Discovery and migration
New Zealand has a shorter human history than any other country. The precise date of settlement is a matter of debate, but current understanding is that the first arrivals came from East Polynesia in the 13th century. It was not until 1642 that Europeans became aware the country existed.
The original Polynesian settlers discovered the country on deliberate voyages of exploration, navigating by ocean currents and the winds and stars. The navigator credited in some traditions with discovering New Zealand is Kupe. Some time later the first small groups arrived from Polynesia. Now known as Māori, these tribes did not identify themselves by a collective name until the arrival of Europeans when, to mark their distinction the name Māori, meaning ‘ordinary’, came into use.
The Lapita pottery trail
Although New Zealand has abundant clay deposits, Māori people did not make pottery. But their distant ancestors brought the skill from South-East Asia across the Pacific as far as Samoa and Tonga before it was lost. Lapita pottery (named after a site in New Caledonia) is one of the ways we can trace the emergence of Polynesians in the Pacific. The motifs of Māori art in New Zealand clearly resemble the decoration on Lapita pottery.
Hunting and gathering
The early settlers lived in small hunting bands. Seals and the large, flightless moa bird were their main prey, until moa were hunted to extinction. In the South Island, hunting and gathering remained the main mode of survival.
Gardening and fishing
The Polynesians brought with them kūmara (sweet potato) and yams, which grew well in the warmer North Island. Extensive kūmara gardens supported relatively large settlements. But even in the north, birds, fish and shellfish were important in the Māori diet. In some northern areas, large populations put pressure on resources. The Polynesian dog and rat came with the early arrivals, but the domestic pigs and chickens of the islands did not, for reasons not fully understood.
A robust people
In favourable conditions, Māori lived reasonably well. Their life expectancy was low by modern standards, but probably comparable to that of Europeans in the same era. The Māori population before European contact may have reached 100,000.
An oral culture
Māori passed on rich and detailed history and legends orally. Society was organised around groups that traced their descent from common ancestors. Reciting whakapapa (genealogies) was an important way to communicate knowledge.

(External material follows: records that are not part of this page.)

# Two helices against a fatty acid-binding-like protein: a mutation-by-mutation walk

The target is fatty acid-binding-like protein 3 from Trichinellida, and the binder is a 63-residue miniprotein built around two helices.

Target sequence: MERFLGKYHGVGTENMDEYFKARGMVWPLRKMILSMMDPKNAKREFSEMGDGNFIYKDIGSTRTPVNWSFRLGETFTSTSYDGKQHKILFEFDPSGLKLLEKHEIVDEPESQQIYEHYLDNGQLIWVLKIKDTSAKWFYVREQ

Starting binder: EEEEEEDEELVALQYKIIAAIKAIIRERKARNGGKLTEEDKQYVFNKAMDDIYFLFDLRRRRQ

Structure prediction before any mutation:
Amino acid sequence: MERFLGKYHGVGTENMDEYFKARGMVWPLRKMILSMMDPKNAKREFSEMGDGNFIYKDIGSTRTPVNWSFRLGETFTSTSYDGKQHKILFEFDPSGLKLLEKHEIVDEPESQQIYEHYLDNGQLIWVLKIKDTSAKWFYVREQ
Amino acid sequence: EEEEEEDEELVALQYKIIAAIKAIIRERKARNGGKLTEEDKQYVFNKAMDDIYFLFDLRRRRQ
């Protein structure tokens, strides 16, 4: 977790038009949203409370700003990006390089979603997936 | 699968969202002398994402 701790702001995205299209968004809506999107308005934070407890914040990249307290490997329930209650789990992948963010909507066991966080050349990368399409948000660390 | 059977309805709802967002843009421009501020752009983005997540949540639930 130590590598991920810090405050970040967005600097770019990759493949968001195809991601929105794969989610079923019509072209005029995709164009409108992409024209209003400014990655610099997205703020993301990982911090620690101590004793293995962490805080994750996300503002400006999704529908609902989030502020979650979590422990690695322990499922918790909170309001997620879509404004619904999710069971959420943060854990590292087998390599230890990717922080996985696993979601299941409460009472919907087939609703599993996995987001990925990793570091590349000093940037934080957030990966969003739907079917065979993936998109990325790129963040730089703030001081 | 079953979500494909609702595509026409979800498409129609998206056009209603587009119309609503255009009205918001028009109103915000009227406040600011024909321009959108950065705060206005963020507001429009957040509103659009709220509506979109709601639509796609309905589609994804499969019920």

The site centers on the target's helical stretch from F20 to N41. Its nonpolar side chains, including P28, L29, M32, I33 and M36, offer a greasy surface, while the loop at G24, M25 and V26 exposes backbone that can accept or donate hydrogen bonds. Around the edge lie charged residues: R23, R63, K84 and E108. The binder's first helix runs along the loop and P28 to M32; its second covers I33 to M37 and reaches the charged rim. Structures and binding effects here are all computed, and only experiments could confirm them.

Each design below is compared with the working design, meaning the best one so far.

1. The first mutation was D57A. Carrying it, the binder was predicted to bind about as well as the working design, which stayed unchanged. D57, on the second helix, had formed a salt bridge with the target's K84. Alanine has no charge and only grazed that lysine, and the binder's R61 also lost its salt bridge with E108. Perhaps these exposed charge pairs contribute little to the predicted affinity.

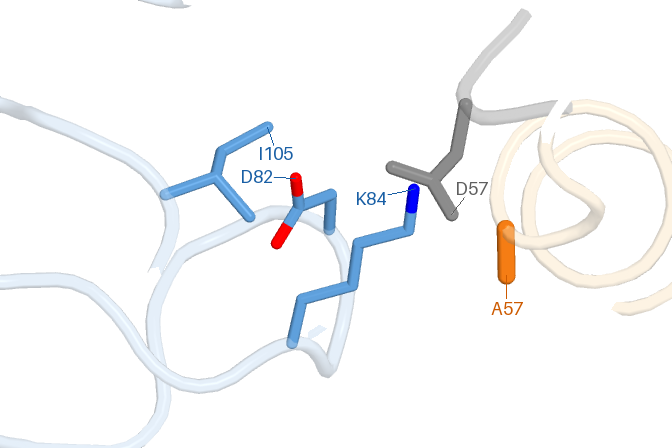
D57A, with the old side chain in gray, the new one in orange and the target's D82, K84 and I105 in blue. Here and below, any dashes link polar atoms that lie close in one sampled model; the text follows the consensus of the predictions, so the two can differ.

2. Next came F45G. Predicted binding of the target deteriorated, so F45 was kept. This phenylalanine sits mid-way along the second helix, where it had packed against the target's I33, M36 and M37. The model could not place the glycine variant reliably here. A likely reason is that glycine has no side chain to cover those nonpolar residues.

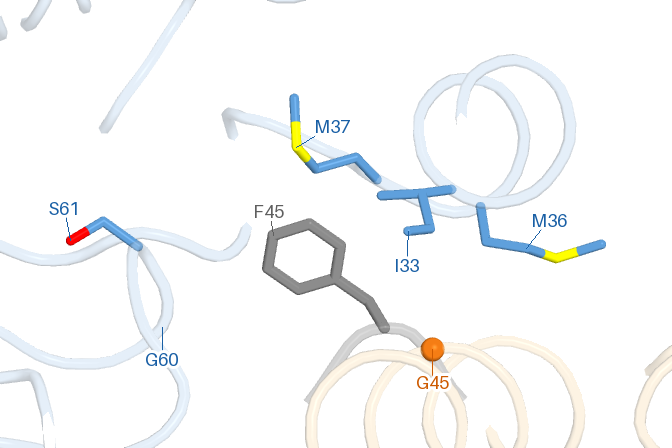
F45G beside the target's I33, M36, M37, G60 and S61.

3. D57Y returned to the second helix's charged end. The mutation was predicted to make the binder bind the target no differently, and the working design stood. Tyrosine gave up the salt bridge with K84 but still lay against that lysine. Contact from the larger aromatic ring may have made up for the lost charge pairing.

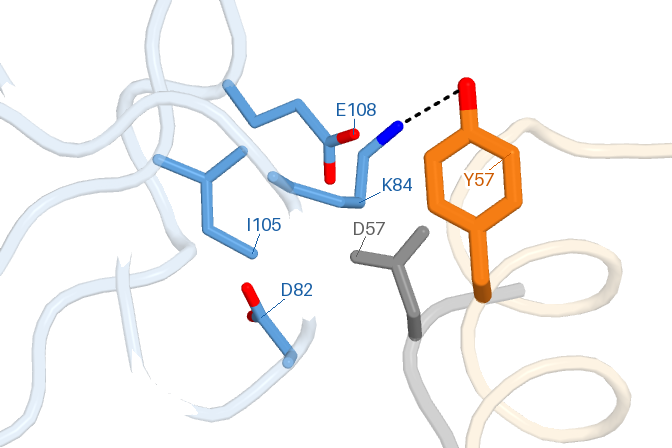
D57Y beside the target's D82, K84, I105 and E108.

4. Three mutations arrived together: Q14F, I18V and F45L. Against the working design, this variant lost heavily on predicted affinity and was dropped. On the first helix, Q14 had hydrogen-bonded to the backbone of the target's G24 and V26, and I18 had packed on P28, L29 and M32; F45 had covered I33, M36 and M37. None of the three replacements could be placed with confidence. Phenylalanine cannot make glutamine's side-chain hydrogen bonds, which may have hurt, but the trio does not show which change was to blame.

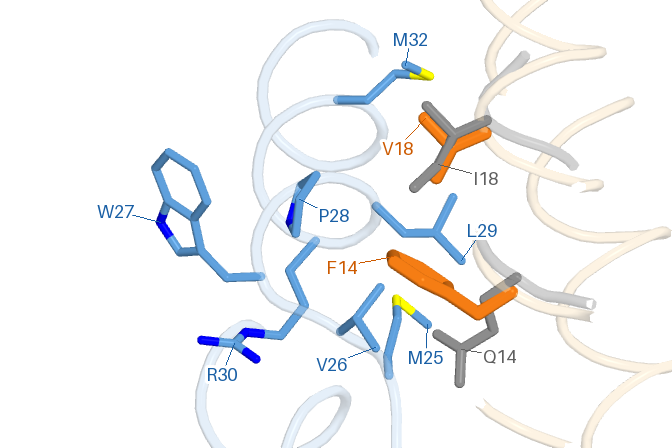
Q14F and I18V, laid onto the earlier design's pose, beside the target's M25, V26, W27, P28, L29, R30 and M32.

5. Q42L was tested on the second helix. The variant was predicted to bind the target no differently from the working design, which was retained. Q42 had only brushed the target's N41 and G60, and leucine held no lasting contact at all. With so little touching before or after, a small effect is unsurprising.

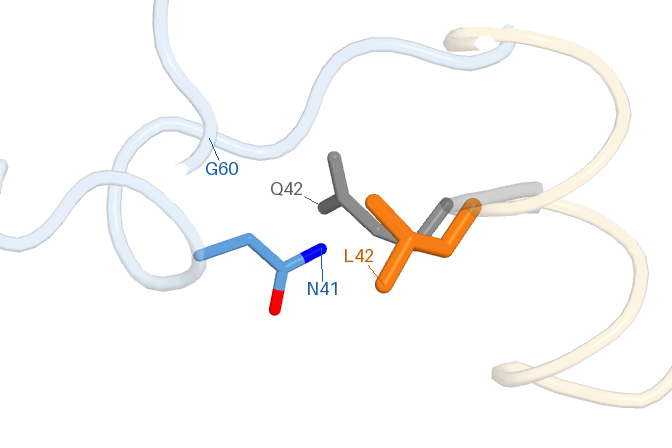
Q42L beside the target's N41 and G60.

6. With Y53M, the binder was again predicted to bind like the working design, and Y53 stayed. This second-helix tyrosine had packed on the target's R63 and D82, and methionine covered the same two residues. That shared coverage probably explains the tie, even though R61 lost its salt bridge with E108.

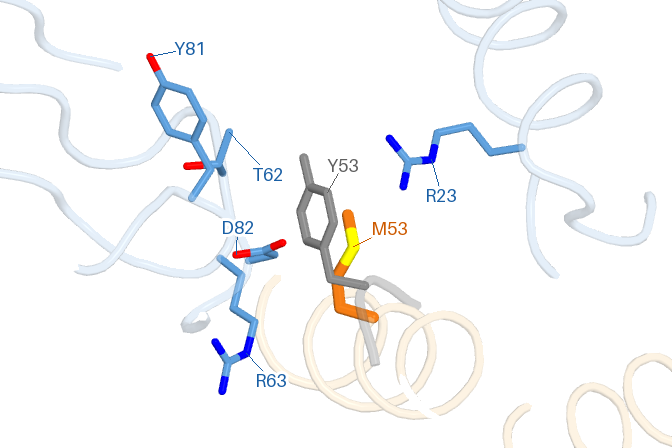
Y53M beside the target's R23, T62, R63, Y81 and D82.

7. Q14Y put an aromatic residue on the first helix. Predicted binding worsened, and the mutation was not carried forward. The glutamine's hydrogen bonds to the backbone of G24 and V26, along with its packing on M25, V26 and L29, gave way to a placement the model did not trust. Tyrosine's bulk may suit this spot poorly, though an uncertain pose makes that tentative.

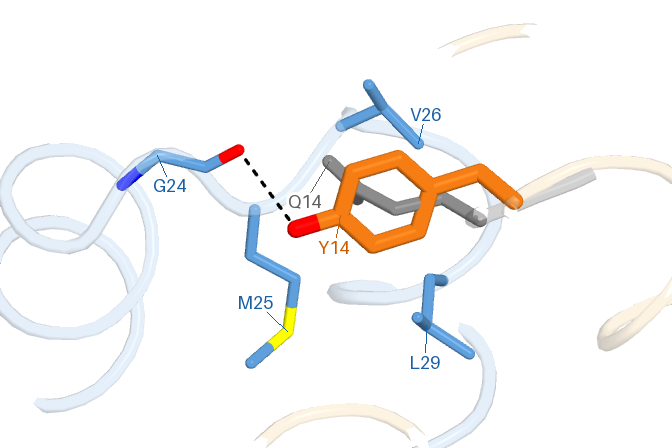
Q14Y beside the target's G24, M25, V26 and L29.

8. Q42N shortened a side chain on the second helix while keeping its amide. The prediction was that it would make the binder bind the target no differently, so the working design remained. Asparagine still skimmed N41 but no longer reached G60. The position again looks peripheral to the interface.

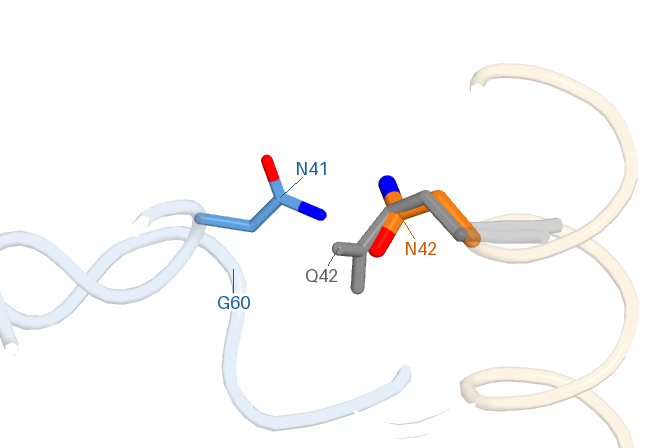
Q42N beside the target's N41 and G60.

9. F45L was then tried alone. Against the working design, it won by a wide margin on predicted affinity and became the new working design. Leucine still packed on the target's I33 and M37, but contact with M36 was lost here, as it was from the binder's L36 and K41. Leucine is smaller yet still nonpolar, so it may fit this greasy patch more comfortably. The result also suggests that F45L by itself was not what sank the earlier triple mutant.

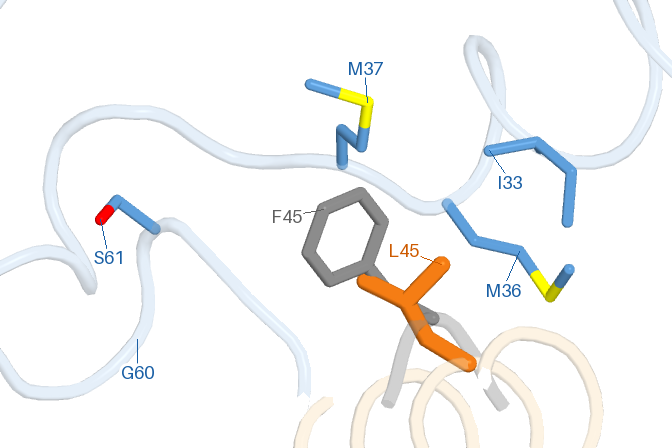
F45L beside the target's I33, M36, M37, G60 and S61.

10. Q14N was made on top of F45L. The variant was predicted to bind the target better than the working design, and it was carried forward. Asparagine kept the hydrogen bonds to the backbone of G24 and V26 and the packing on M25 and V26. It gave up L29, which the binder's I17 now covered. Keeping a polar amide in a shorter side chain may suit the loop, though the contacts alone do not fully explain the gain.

The concepts of mana (status) and utu (reciprocity) were central to the culture, and led to widespread warfare. But the violence was usually episodic. For most of the time Māori lived not in fortified pā but in unprotected settlements or seasonal camps.
The greatest achievements of Māori material culture were carving wood for important buildings and canoes, and fashioning stone into tools and ornaments. Warfare did not inhibit regular trade in desirable stones and foods, and was itself a means by which resources were appropriated.